A pesquisa, realizada pelo Global Wellness Institute (GWI) em parceria com a Roche Diagnóstica, investigou as percepções sobre o diabetes e as ferramentas disponíveis para manejo da doença. O estudo foi realizado em setembro de 2025 e contou com a participação de 4.326 pessoas com diabetes, com 20% do total dos entrevistados sendo brasileiros.
O levantamento abrangeu 22 países, incluindo Austrália, Alemanha, Japão e Reino Unido, e trouxe à tona dados preocupantes. No grupo de diabéticos tipo 1, por exemplo, 77% afirmaram que a doença afeta de forma significativa seu bem-estar emocional.
O diabetes resulta de uma produção insuficiente ou má absorção de insulina, hormônio fundamental para regular a glicose no sangue.
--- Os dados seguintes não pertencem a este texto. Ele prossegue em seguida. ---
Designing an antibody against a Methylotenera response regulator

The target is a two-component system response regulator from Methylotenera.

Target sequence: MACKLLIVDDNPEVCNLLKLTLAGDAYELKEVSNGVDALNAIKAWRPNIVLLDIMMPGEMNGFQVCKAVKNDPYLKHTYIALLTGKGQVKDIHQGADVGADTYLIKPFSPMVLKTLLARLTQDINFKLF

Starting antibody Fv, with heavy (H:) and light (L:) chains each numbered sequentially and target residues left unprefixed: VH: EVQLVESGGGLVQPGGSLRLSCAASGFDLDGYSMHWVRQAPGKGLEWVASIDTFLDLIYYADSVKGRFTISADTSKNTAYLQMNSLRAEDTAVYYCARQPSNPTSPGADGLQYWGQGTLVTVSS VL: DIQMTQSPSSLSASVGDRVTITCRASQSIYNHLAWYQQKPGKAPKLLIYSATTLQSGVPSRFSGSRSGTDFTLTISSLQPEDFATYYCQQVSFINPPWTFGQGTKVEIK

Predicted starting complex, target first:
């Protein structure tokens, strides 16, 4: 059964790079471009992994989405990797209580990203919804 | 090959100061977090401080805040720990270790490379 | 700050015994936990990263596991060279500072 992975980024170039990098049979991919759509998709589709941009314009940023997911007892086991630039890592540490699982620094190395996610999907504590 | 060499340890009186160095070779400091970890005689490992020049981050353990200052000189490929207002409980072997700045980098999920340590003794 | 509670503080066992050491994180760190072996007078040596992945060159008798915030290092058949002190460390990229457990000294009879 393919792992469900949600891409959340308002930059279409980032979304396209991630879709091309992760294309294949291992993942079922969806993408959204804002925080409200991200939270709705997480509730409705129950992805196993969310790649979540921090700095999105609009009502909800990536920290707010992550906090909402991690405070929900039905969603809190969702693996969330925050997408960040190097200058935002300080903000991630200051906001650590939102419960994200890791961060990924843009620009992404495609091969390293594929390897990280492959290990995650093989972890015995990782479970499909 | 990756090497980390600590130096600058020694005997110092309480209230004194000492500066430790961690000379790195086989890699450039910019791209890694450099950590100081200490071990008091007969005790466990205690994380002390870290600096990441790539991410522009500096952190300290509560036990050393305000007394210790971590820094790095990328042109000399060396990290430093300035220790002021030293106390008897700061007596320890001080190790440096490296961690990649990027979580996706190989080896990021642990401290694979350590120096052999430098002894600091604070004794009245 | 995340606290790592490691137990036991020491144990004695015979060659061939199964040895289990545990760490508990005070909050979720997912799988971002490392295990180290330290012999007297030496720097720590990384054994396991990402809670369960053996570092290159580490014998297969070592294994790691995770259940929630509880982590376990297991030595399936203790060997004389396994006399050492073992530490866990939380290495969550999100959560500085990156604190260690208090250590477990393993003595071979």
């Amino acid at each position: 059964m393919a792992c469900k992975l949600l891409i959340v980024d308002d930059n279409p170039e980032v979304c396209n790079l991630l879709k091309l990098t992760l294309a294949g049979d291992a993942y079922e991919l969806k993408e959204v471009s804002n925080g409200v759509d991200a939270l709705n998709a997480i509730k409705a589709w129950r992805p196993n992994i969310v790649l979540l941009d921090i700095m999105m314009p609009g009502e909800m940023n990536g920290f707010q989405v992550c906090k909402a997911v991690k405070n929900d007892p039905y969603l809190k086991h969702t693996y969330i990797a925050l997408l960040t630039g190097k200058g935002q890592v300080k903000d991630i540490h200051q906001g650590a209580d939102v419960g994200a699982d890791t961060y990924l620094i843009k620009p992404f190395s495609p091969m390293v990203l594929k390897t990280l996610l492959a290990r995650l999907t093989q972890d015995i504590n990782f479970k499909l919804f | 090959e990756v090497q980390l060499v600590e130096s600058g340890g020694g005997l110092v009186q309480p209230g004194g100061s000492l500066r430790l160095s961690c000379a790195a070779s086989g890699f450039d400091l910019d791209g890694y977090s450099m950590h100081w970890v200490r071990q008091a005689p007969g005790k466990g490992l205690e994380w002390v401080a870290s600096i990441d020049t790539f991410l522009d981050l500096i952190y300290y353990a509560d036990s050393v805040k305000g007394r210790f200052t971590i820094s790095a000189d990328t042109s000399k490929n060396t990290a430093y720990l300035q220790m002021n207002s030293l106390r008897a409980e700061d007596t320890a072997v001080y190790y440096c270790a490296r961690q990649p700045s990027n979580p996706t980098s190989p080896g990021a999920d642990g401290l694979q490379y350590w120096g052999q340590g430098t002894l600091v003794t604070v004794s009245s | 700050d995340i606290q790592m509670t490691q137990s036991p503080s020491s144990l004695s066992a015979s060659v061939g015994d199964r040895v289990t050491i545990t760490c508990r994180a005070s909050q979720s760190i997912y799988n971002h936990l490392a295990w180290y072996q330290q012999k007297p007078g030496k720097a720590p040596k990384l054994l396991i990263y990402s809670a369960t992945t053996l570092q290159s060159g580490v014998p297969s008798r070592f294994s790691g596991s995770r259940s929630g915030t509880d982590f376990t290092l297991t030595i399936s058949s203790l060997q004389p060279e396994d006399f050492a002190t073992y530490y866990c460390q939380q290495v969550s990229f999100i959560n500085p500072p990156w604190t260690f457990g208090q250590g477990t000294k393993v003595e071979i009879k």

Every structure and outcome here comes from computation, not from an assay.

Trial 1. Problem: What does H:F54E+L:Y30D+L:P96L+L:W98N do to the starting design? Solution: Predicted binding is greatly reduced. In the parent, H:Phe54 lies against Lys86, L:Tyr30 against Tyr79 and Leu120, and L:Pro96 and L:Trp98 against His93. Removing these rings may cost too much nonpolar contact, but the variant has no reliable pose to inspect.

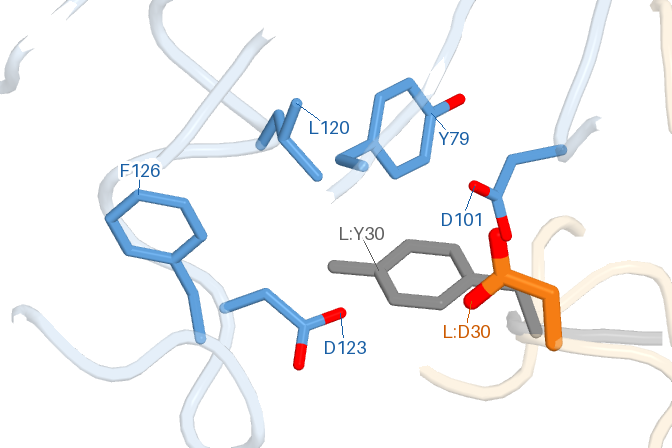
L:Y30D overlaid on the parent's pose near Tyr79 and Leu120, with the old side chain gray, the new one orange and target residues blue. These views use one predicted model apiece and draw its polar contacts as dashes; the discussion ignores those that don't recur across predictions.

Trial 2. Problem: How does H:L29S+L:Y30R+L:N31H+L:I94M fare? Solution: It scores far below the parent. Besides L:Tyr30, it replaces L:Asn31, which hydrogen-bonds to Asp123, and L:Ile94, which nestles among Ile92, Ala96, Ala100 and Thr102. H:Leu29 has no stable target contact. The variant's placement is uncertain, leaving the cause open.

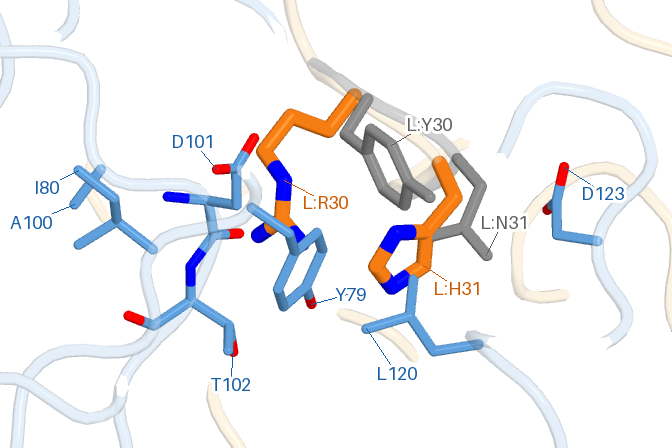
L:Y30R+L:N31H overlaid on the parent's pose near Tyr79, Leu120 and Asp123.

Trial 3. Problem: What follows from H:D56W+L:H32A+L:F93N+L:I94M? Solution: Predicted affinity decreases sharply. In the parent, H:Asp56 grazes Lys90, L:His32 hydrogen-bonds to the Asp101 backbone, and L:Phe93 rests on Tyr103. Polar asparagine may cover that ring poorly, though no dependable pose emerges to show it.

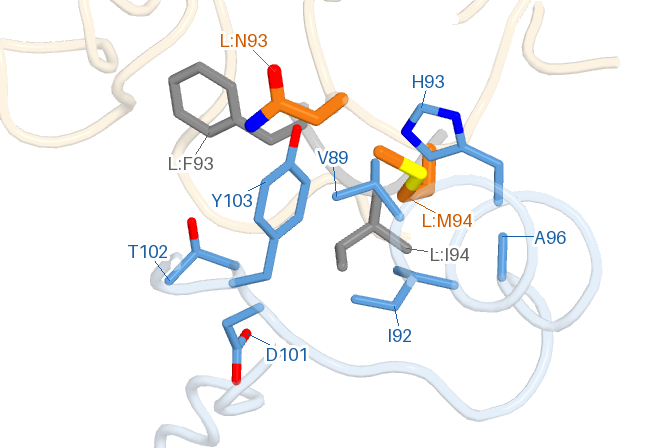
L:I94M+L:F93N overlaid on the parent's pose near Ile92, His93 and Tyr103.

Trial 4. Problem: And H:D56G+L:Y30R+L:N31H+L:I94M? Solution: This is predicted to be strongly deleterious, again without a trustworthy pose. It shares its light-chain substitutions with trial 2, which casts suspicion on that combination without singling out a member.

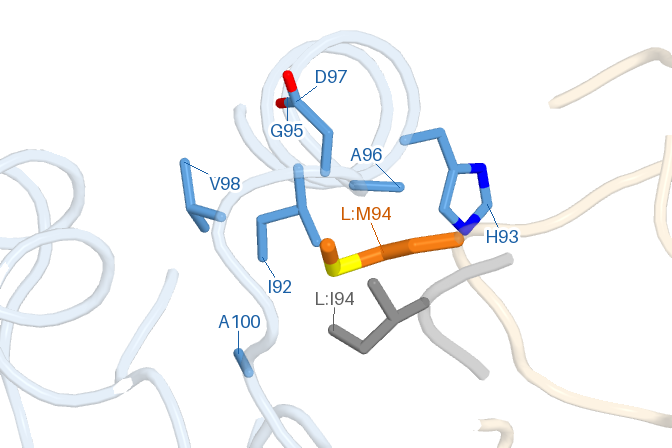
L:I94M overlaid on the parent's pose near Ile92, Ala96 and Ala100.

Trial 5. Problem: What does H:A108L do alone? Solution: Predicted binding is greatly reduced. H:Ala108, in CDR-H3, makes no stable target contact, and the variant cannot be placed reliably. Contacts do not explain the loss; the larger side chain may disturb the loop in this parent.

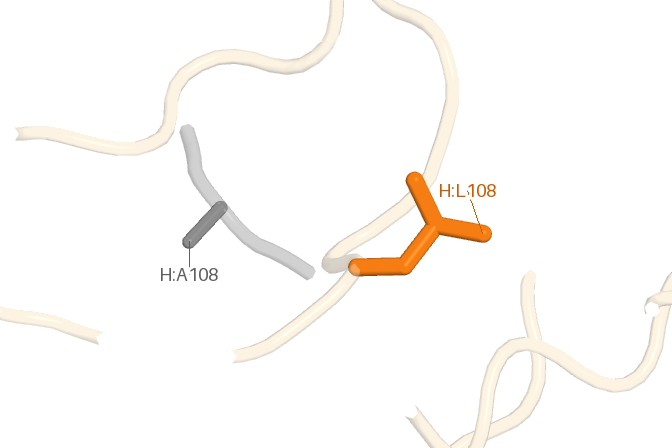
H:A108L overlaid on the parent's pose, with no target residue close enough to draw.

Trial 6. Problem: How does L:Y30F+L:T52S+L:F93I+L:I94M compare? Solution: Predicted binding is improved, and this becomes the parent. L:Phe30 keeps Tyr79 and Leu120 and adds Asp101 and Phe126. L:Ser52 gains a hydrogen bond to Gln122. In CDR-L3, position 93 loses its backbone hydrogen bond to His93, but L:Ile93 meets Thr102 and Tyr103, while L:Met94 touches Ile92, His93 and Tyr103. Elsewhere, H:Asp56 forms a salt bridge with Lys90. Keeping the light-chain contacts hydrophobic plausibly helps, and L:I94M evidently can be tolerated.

Essa condição pode levar a complicações graves, como problemas cardíacos e renais. O Brasil ocupa a sexta posição mundial em casos de diabetes, com aproximadamente 16,6 milhões de adultos diagnosticados.
Os resultados da pesquisa mostram que 56% dos entrevistados acreditam que a doença limita sua capacidade de realizar atividades diárias, e 46% enfrentam dificuldades em situações comuns, como trânsito e reuniões longas. Além disso, 55% afirmam não acordar descansados devido às variações glicêmicas durante a noite.
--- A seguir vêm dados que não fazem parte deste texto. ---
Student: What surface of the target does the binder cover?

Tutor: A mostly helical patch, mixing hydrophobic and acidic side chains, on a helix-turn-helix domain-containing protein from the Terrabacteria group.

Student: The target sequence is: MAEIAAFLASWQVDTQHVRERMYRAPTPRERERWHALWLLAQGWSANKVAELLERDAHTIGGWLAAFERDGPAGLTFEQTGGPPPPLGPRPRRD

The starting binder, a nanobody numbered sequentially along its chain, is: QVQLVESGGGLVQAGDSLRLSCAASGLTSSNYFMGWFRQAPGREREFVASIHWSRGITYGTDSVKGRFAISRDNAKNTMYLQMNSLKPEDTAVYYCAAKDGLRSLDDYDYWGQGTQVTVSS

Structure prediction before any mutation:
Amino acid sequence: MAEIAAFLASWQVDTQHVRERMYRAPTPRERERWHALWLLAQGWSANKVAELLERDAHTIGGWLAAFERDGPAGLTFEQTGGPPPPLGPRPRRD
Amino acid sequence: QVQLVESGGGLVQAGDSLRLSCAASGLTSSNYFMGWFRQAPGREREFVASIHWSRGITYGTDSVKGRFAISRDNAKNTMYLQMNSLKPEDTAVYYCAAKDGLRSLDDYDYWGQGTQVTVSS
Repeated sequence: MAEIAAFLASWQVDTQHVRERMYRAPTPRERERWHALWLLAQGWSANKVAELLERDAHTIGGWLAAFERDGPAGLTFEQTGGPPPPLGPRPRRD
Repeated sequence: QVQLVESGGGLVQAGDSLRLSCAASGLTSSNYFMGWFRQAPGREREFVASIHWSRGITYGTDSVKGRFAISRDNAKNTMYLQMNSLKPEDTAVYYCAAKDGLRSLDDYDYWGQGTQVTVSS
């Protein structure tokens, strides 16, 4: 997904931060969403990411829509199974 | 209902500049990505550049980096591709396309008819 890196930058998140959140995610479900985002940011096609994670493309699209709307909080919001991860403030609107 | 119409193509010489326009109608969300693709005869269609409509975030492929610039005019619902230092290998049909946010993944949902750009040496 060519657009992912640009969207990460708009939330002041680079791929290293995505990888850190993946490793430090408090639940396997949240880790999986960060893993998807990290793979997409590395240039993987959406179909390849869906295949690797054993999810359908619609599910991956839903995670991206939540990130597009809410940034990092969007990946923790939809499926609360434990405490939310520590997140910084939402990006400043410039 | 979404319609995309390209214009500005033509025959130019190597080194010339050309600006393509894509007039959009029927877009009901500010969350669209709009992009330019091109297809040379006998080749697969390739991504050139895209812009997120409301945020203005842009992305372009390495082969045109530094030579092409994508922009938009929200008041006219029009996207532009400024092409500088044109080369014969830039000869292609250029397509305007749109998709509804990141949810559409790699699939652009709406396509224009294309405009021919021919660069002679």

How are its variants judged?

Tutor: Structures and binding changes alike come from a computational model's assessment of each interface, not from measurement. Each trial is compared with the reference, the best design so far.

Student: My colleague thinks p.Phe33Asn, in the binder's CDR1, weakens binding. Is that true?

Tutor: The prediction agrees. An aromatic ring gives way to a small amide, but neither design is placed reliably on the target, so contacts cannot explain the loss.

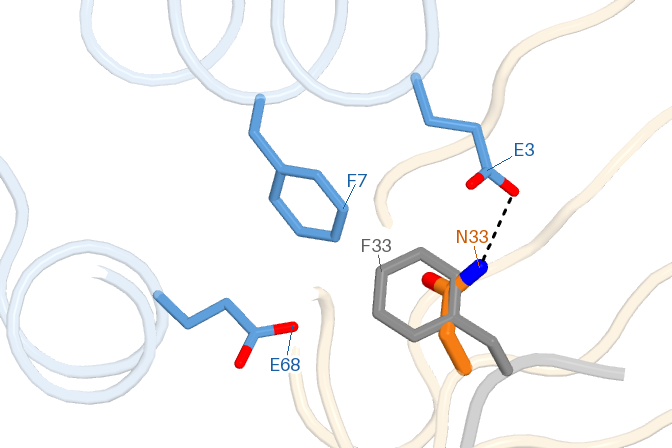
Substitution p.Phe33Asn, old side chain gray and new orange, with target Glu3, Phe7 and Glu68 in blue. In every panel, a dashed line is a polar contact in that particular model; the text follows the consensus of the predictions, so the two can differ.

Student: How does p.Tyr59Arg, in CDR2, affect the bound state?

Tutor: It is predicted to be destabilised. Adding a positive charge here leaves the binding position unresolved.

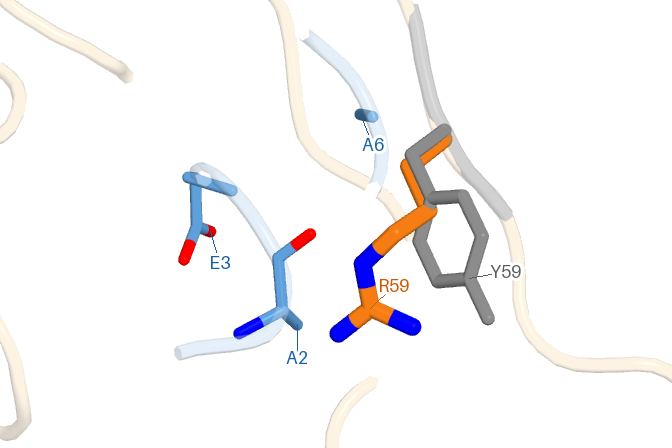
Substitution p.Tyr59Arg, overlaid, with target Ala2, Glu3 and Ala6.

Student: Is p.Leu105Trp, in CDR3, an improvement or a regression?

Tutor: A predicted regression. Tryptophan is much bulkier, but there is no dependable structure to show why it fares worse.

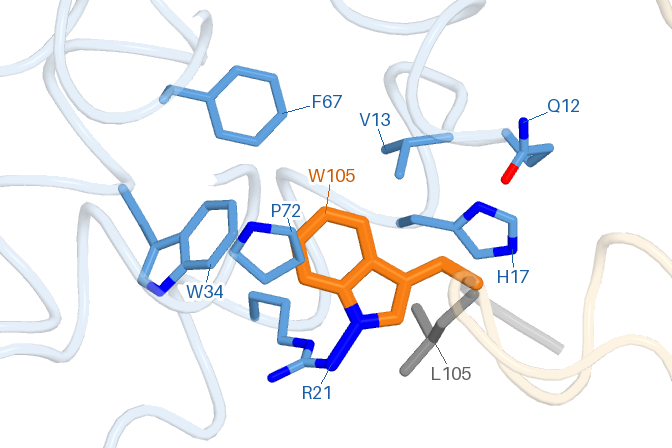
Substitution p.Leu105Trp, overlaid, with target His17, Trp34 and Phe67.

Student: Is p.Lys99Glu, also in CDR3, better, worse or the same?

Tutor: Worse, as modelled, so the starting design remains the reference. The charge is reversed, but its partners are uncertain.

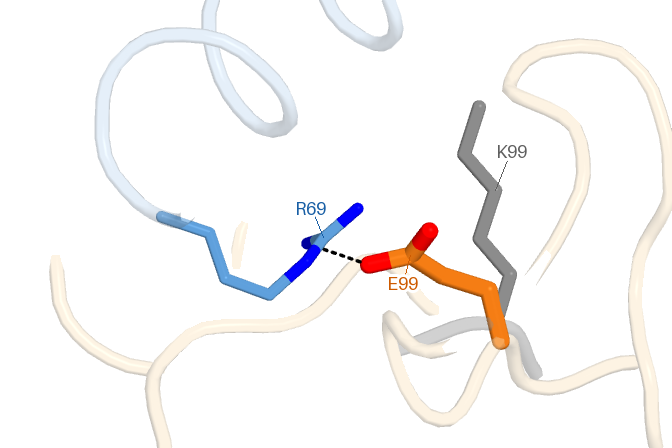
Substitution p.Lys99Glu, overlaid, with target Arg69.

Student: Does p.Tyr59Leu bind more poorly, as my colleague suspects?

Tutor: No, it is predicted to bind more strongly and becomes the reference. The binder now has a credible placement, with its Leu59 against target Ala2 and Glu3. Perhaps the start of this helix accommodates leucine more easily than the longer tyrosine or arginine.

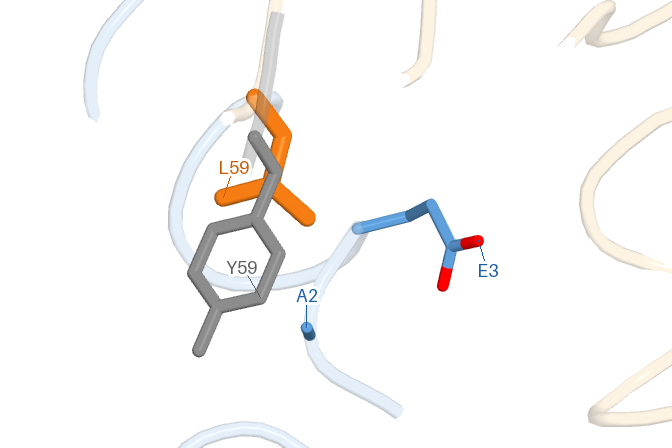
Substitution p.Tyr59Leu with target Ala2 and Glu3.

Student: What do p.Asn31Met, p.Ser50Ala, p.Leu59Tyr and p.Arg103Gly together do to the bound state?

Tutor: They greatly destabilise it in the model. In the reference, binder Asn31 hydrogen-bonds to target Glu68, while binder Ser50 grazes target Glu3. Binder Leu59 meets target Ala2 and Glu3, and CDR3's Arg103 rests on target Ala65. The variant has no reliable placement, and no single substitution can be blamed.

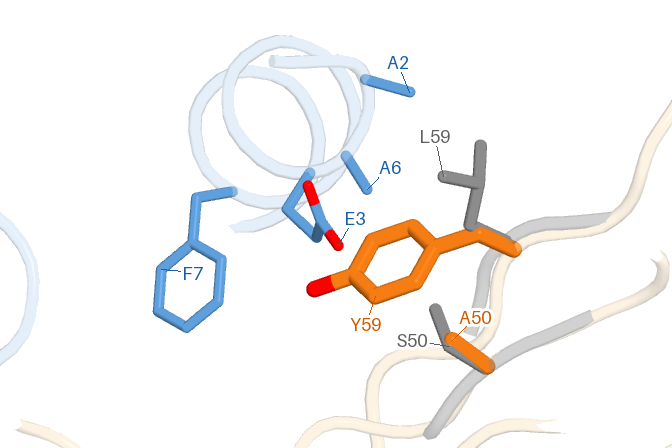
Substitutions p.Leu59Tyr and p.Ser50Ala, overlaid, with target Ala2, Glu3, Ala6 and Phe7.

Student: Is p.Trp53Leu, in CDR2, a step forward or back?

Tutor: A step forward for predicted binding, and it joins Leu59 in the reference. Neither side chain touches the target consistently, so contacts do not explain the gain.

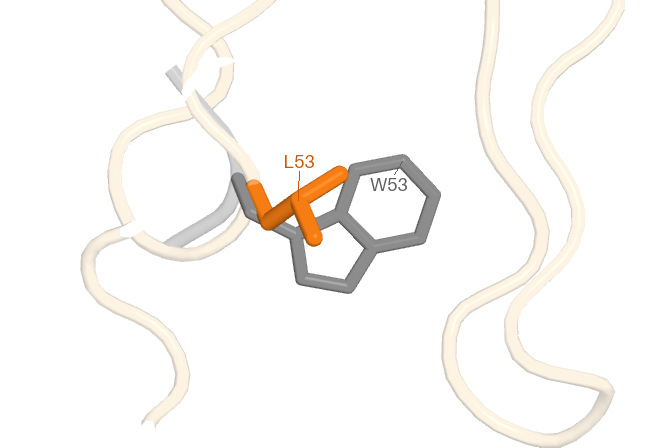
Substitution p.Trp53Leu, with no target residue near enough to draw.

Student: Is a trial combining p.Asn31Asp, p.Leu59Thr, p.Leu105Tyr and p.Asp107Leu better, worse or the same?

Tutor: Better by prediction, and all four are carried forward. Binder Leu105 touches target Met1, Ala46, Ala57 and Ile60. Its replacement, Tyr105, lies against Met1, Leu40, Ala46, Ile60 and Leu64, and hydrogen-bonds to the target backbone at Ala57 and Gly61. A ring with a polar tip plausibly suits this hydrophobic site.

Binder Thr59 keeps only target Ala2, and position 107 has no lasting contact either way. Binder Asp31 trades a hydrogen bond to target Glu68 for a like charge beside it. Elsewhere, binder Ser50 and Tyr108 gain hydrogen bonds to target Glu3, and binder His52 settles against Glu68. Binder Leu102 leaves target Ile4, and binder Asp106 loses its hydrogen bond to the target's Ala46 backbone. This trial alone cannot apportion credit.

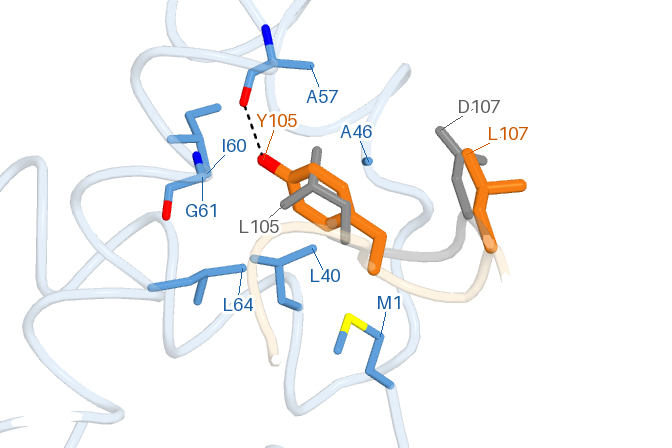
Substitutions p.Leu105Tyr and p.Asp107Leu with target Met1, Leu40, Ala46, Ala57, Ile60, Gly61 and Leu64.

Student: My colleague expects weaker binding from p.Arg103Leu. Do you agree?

A maioria dos pacientes se sente insatisfeita com o modelo atual de cuidado, sendo que apenas 35% se consideram muito confiantes no gerenciamento de sua condição. Em torno de 44% dos consultados defendem a priorização de tecnologias mais inteligentes, que possam prever mudanças nos níveis de glicose.
Entre os usuários de medidores tradicionais, 46% acreditam que os sensores de monitoramento contínuo de glicose (CGM) deveriam ser mais adotados pela sua capacidade de alertar sobre mudanças nos níveis de glicose. Para 53% dos entrevistados, a principal funcionalidade desejada em sensores com inteligência artificial é a previsão dos níveis futuros de glicose, número que sobe para 68% entre os diabéticos tipo 1.
O vice-presidente da Sociedade Brasileira de Diabetes (SBD), André Vianna, destaca a importância do diagnóstico precoce e do acompanhamento médico contínuo. Ele acredita que o uso de tecnologias pode ser um diferencial significativo, especialmente para pacientes com diabetes tipo 1, onde a glicemia oscila bastante.
“O ideal para esses pacientes é ter um monitoramento contínuo da glicose por meio de sensores que já estão amplamente disponíveis em grande parte do mundo. Isso permite que a pessoa entenda precocemente o que vai acontecer nas próximas horas”, explicou Vianna.
Vianna enfatiza que essas tecnologias podem reduzir complicações e gastos com saúde pública, pois os pacientes teriam menos internações e idas ao pronto-socorro.
No Brasil, esses dispositivos são mais acessíveis para pessoas de maior poder aquisitivo, enquanto no sistema público de saúde ainda não há uma disponibilização em larga escala. Em países desenvolvidos, esses aparelhos são amplamente oferecidos, seja por operadoras privadas ou gratuitamente, como em algumas nações europeias.
Para Vianna, a adoção de sensores e tecnologias como inteligência artificial é um caminho promissor para melhorar a qualidade de vida dos pacientes com diabetes. “Isso vem diminuindo a carga do diabetes e o estresse diário que a doença impõe”, concluiu.